Records from a data collection:
|---|
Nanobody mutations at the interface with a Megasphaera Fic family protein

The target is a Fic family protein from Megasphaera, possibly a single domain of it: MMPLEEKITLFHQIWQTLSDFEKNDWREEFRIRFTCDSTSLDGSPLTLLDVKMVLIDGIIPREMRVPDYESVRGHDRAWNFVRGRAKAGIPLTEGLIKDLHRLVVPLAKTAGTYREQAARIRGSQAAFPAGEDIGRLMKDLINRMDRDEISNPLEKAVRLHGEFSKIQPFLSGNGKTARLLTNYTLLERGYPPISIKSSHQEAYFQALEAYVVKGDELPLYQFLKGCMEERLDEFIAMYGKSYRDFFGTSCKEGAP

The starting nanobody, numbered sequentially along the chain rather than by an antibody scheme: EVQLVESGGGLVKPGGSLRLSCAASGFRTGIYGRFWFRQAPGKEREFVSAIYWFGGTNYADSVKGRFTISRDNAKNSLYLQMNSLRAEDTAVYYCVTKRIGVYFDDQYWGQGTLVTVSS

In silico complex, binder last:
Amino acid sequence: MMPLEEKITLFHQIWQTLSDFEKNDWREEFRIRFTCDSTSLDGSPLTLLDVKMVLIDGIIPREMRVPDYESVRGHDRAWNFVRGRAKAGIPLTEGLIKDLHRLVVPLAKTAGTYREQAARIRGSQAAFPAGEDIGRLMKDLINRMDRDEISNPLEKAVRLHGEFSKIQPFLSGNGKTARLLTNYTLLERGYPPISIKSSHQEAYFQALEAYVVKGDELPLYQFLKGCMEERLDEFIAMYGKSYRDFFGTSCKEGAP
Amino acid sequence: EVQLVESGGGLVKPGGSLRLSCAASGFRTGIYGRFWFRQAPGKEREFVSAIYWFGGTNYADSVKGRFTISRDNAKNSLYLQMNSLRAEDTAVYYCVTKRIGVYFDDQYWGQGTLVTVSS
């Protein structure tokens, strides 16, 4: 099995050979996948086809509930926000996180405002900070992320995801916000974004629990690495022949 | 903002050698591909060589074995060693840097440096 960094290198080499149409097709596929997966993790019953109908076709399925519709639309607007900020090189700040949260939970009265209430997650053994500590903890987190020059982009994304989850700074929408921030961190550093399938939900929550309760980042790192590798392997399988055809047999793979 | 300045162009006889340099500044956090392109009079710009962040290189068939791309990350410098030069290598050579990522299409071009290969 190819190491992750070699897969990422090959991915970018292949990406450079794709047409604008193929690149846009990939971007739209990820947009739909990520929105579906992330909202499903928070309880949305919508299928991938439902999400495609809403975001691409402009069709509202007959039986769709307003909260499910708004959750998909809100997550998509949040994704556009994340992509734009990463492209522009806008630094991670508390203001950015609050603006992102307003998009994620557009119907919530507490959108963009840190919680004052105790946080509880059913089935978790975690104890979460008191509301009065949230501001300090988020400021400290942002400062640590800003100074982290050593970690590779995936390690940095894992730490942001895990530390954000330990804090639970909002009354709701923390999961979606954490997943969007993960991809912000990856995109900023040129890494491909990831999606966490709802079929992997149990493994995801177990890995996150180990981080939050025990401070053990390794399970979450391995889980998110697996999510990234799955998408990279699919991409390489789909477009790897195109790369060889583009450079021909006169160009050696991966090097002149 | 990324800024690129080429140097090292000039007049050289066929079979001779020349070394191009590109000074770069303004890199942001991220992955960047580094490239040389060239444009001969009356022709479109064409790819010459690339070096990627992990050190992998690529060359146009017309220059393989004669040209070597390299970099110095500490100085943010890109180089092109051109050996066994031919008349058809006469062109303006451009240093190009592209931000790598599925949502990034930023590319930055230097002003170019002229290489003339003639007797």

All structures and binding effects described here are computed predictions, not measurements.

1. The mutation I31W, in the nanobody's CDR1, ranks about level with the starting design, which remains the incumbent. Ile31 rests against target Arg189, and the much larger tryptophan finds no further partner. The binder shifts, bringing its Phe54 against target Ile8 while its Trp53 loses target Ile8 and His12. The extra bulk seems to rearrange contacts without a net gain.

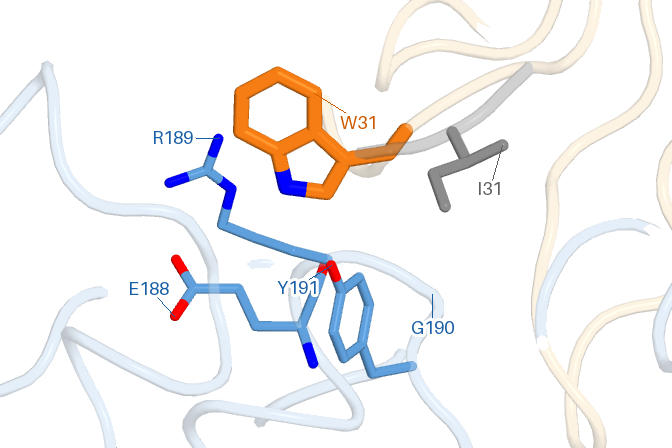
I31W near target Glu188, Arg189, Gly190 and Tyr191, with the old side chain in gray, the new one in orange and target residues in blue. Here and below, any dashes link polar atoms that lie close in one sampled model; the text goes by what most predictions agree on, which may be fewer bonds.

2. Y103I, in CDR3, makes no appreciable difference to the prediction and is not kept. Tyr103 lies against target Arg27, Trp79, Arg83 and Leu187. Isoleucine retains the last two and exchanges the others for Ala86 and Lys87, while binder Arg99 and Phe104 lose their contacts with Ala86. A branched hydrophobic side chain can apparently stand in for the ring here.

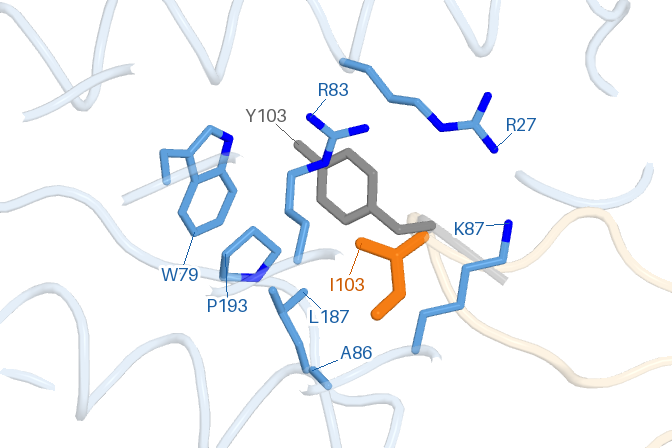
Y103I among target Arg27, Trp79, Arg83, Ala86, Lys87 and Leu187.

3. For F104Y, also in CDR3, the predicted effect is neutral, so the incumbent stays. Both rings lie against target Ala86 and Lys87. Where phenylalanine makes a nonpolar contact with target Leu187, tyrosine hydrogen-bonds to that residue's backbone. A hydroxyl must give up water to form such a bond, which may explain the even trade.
|---|
Exercise brief. Look back at the entries above and repeat, unchanged, every line from the line holding "The target is" through the line holding "In silico complex, binder".

Expected answer.
The target is a Fic family protein from Megasphaera, possibly a single domain of it: MMPLEEKITLFHQIWQTLSDFEKNDWREEFRIRFTCDSTSLDGSPLTLLDVKMVLIDGIIPREMRVPDYESVRGHDRAWNFVRGRAKAGIPLTEGLIKDLHRLVVPLAKTAGTYREQAARIRGSQAAFPAGEDIGRLMKDLINRMDRDEISNPLEKAVRLHGEFSKIQPFLSGNGKTARLLTNYTLLERGYPPISIKSSHQEAYFQALEAYVVKGDELPLYQFLKGCMEERLDEFIAMYGKSYRDFFGTSCKEGAP

The starting nanobody, numbered sequentially along the chain rather than by an antibody scheme: EVQLVESGGGLVKPGGSLRLSCAASGFRTGIYGRFWFRQAPGKEREFVSAIYWFGGTNYADSVKGRFTISRDNAKNSLYLQMNSLRAEDTAVYYCVTKRIGVYFDDQYWGQGTLVTVSS

In silico complex, binder last:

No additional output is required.